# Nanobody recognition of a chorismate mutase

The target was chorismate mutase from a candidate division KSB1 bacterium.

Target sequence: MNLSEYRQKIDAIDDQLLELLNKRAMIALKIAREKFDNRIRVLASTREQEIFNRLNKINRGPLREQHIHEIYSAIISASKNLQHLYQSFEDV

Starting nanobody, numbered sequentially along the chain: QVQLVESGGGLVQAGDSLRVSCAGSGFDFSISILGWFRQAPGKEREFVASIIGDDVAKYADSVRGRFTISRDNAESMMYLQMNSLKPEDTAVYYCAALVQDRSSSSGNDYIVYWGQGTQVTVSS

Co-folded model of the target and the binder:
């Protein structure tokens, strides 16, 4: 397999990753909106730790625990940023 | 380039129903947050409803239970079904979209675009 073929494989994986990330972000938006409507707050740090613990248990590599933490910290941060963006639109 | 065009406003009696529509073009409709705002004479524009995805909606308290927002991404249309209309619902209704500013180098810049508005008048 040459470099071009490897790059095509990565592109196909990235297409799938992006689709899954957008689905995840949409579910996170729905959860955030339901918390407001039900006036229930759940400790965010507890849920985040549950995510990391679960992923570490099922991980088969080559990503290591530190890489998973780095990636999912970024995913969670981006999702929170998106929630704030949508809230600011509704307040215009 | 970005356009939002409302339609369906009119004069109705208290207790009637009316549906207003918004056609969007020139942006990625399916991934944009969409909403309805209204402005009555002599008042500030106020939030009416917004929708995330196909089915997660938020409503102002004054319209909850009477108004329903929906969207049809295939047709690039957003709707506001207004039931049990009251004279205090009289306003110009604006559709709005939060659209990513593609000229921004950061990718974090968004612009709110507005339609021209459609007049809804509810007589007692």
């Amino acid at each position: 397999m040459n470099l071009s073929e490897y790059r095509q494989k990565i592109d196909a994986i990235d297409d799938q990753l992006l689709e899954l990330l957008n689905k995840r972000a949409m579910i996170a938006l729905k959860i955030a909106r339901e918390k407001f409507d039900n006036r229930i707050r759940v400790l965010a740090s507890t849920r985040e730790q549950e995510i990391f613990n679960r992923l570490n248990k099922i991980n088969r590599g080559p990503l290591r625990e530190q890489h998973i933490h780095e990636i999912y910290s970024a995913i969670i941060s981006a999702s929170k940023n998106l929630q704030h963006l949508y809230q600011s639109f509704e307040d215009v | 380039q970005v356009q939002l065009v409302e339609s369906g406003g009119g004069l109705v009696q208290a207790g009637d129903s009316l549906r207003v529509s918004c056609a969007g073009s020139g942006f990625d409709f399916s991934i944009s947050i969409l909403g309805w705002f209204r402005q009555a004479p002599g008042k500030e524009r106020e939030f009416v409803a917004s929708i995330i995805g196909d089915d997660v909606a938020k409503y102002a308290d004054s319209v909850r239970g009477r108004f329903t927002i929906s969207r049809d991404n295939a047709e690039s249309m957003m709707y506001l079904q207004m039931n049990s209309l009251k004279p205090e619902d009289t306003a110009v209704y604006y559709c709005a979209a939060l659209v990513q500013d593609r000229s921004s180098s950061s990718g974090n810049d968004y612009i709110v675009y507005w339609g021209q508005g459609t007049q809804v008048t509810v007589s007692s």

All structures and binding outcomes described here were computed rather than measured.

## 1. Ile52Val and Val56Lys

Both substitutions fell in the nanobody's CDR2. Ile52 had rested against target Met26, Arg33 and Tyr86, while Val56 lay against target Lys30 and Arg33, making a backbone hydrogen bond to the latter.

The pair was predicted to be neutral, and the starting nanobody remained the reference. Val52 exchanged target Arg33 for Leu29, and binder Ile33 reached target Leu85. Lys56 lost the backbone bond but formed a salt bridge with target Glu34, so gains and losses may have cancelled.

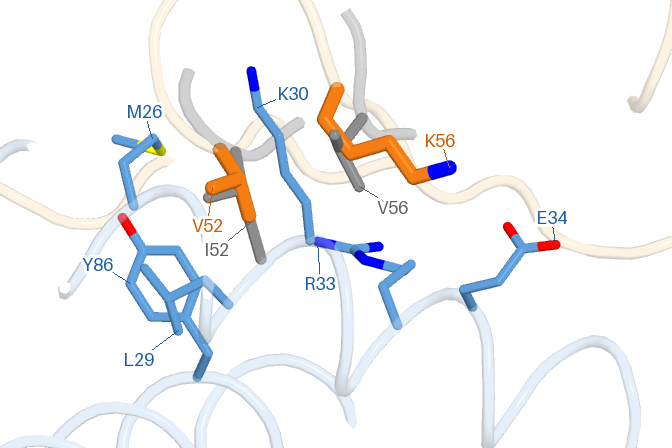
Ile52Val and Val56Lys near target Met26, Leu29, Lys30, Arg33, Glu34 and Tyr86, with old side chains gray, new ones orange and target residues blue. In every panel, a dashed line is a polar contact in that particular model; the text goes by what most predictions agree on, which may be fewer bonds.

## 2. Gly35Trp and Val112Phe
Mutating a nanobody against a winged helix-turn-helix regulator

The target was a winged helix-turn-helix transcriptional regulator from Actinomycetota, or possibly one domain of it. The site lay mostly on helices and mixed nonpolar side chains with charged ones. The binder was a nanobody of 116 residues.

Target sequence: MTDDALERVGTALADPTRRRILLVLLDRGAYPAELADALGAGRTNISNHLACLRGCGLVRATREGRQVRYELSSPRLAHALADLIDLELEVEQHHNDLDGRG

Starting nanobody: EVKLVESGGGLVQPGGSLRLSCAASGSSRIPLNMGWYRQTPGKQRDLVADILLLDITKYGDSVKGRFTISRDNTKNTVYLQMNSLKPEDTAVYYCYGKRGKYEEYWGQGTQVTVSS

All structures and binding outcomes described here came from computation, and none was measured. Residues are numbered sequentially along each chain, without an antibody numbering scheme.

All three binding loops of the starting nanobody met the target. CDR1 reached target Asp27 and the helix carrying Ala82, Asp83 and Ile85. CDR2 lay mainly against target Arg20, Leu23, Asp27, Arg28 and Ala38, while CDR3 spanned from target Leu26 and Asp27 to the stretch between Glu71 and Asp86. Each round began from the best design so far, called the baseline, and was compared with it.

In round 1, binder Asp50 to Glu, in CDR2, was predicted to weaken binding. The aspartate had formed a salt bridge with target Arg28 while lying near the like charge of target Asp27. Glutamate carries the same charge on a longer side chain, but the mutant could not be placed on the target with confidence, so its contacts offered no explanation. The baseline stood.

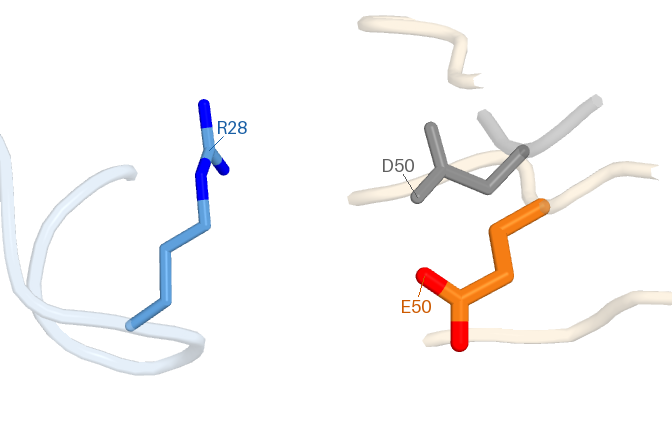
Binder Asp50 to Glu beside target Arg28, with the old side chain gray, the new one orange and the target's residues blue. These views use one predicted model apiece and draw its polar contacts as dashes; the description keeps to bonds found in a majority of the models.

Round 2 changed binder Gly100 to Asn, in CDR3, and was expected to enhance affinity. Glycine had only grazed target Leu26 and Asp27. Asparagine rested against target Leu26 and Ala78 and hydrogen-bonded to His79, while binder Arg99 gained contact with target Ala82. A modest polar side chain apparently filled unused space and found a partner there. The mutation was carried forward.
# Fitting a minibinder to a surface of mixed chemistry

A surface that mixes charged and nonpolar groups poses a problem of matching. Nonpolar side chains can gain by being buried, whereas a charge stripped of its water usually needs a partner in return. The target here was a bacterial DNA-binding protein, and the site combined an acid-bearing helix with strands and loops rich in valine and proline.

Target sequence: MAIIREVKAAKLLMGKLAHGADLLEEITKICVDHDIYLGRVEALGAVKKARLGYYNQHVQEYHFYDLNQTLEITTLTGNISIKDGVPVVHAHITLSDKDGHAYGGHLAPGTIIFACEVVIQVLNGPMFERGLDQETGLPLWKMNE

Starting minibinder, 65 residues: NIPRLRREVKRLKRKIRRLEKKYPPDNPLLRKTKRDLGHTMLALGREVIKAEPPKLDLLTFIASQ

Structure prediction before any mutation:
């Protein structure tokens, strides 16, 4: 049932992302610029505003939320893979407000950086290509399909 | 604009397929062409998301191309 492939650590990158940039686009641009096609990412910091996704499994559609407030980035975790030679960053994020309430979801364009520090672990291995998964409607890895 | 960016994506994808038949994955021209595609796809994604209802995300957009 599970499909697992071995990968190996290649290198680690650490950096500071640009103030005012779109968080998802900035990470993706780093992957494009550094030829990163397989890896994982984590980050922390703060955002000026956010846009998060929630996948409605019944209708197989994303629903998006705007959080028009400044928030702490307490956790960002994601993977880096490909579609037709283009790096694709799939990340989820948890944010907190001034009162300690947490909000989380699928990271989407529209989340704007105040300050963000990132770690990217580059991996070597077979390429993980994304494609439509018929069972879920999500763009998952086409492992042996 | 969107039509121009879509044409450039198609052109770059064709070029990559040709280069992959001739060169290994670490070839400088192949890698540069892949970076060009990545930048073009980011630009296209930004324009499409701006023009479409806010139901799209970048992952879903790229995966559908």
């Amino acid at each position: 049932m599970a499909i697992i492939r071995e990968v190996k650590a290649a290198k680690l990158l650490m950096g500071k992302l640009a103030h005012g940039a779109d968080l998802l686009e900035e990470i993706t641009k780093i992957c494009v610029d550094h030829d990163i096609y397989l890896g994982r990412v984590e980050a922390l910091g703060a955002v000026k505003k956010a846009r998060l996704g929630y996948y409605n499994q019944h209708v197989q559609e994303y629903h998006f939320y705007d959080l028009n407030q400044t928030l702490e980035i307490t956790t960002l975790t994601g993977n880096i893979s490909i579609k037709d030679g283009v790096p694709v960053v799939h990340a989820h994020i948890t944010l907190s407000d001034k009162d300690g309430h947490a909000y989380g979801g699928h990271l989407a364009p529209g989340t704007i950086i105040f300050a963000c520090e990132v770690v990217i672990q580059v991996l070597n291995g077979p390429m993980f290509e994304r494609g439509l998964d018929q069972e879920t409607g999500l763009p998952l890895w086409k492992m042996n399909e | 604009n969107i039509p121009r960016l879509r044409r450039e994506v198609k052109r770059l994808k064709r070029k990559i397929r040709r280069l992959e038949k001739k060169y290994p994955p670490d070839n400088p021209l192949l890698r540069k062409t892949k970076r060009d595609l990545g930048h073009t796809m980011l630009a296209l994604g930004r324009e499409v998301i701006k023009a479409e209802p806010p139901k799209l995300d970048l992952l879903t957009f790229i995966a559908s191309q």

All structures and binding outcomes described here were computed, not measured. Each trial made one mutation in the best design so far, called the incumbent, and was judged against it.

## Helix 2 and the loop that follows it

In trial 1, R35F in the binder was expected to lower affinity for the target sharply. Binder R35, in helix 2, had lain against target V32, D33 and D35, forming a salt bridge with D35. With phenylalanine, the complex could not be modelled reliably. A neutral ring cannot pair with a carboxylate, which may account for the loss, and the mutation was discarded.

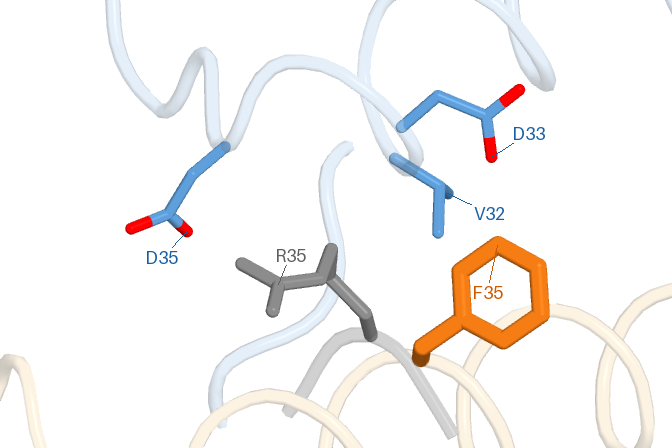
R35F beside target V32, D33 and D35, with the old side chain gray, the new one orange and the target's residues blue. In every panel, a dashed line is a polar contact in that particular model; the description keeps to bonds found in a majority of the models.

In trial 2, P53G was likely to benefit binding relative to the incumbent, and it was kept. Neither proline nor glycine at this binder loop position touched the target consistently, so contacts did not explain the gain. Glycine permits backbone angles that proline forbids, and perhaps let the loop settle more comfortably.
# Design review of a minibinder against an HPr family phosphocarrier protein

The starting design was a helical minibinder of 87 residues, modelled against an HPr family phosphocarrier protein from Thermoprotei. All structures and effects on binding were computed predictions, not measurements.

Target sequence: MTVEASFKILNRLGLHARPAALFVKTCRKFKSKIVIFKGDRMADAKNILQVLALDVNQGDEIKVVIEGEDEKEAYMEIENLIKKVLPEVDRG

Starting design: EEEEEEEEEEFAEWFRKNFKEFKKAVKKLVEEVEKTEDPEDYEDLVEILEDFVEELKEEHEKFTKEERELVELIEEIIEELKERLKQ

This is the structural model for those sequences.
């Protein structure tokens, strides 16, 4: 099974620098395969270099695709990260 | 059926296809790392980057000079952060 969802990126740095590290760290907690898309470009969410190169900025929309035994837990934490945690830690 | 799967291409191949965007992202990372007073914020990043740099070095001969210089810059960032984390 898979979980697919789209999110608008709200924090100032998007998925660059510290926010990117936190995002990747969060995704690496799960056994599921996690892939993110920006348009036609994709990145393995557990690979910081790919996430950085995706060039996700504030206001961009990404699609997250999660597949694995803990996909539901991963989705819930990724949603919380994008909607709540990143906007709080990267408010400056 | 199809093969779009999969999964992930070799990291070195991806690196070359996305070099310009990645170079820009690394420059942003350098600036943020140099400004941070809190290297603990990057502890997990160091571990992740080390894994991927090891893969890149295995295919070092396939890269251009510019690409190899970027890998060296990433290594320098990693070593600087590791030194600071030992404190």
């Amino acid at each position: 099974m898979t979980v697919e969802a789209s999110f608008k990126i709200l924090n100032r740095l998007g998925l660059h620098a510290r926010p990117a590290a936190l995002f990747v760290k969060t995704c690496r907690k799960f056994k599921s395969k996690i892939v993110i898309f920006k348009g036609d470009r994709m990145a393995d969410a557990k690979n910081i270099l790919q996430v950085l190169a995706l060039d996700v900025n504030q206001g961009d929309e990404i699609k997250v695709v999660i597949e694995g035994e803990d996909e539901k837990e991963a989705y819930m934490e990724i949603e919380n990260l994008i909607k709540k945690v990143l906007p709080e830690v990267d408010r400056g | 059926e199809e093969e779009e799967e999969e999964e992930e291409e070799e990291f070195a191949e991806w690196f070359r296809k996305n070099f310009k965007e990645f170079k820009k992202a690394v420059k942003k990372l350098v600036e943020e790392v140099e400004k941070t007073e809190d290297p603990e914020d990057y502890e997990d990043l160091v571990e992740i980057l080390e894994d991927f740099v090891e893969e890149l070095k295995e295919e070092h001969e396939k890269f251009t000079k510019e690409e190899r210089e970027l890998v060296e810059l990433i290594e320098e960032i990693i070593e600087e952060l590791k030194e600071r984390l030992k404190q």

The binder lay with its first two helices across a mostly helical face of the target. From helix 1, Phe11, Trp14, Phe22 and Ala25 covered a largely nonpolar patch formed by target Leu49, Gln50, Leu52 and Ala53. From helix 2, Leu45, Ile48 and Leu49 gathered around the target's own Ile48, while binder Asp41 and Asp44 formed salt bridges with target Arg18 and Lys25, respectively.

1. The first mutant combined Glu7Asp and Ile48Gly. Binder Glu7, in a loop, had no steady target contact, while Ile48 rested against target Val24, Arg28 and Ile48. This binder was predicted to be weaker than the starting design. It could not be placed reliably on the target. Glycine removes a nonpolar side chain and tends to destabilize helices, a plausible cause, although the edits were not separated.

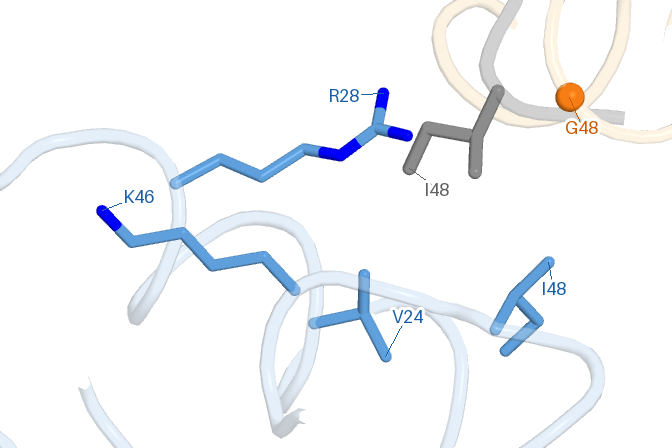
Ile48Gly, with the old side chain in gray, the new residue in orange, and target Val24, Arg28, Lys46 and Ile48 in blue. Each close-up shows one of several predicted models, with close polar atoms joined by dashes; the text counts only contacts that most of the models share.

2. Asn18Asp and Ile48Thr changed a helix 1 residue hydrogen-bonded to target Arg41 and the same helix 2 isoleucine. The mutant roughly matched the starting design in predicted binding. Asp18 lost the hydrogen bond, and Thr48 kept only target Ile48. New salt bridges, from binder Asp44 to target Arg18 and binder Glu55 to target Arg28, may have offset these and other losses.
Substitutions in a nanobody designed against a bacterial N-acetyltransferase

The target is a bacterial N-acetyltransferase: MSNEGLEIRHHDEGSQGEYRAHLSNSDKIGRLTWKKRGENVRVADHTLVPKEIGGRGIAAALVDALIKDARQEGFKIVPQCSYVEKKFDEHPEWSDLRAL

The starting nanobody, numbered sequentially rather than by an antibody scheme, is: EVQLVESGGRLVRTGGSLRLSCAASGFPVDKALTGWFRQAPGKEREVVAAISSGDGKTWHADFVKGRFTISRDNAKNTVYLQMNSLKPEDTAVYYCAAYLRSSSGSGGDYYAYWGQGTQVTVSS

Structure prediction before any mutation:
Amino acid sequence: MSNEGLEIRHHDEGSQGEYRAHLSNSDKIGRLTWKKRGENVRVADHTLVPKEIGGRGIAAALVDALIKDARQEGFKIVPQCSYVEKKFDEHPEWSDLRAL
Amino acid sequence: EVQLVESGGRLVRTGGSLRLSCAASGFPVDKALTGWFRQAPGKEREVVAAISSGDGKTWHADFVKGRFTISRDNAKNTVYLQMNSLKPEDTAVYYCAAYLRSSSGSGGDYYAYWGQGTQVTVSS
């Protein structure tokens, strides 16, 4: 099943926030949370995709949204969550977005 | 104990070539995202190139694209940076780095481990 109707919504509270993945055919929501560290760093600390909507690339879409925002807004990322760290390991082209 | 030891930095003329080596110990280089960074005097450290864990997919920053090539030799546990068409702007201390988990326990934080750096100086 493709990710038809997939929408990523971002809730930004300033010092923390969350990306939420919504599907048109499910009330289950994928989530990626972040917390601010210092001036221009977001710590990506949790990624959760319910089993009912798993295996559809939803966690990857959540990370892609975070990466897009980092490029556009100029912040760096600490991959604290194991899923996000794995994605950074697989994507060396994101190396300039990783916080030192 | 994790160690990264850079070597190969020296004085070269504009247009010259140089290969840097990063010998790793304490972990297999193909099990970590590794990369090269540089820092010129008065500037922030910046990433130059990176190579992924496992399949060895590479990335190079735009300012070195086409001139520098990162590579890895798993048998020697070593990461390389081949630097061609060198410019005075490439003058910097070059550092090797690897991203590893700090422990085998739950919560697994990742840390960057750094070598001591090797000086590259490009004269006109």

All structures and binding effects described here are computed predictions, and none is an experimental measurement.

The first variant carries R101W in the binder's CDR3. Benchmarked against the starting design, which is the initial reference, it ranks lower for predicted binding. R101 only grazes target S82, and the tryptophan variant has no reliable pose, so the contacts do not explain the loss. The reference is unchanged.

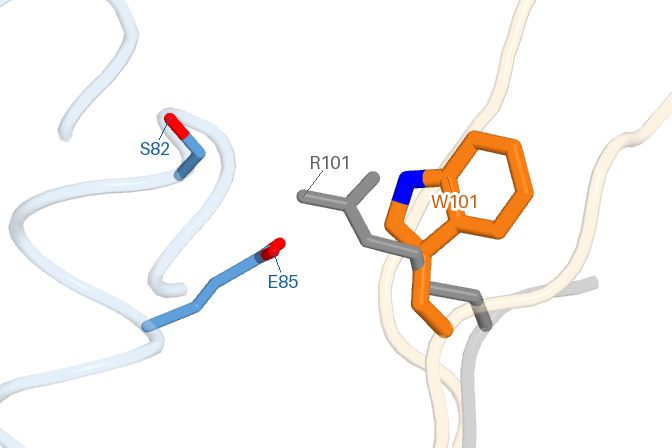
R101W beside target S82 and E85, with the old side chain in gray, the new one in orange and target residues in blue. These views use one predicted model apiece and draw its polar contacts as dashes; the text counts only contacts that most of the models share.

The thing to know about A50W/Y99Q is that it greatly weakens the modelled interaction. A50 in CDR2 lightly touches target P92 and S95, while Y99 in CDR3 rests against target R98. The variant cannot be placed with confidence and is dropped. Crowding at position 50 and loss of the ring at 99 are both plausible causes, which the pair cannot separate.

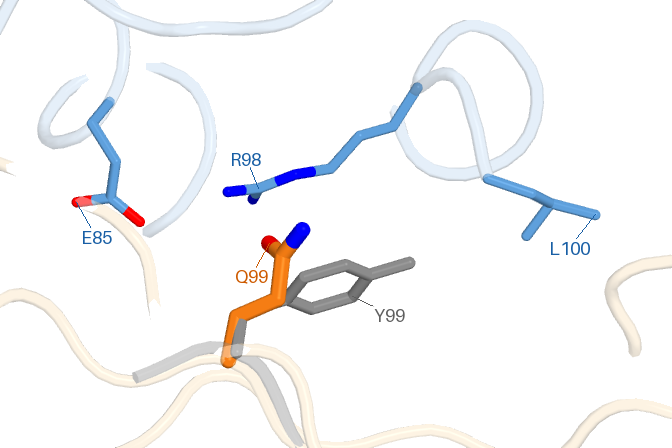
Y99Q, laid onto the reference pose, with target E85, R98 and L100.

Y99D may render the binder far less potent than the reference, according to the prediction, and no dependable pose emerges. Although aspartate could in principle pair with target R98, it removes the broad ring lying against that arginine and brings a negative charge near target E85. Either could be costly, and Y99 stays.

-------

— TASK TO COMPLETE —
Each line from the start of the listing above through the line containing "16, 4: 397999990753909106730790625990940023" should be copied exactly, please, with no other lines added.

— OUTPUT FOR THIS EXERCISE —
# Nanobody recognition of a chorismate mutase

The target was chorismate mutase from a candidate division KSB1 bacterium.

Target sequence: MNLSEYRQKIDAIDDQLLELLNKRAMIALKIAREKFDNRIRVLASTREQEIFNRLNKINRGPLREQHIHEIYSAIISASKNLQHLYQSFEDV

Starting nanobody, numbered sequentially along the chain: QVQLVESGGGLVQAGDSLRVSCAGSGFDFSISILGWFRQAPGKEREFVASIIGDDVAKYADSVRGRFTISRDNAESMMYLQMNSLKPEDTAVYYCAALVQDRSSSSGNDYIVYWGQGTQVTVSS

Co-folded model of the target and the binder:
């Protein structure tokens, strides 16, 4: 397999990753909106730790625990940023 | 380039129903947050409803239970079904979209675009 073929494989994986990330972000938006409507707050740090613990248990590599933490910290941060963006639109 | 065009406003009696529509073009409709705002004479524009995805909606308290927002991404249309209309619902209704500013180098810049508005008048 040459470099071009490897790059095509990565592109196909990235297409799938992006689709899954957008689905995840949409579910996170729905959860955030339901918390407001039900006036229930759940400790965010507890849920985040549950995510990391679960992923570490099922991980088969080559990503290591530190890489998973780095990636999912970024995913969670981006999702929170998106929630704030949508809230600011509704307040215009 | 970005356009939002409302339609369906009119004069109705208290207790009637009316549906207003918004056609969007020139942006990625399916991934944009969409909403309805209204402005009555002599008042500030106020939030009416917004929708995330196909089915997660938020409503102002004054319209909850009477108004329903929906969207049809295939047709690039957003709707506001207004039931049990009251004279205090009289306003110009604006559709709005939060659209990513593609000229921004950061990718974090968004612009709110507005339609021209459609007049809804509810007589007692």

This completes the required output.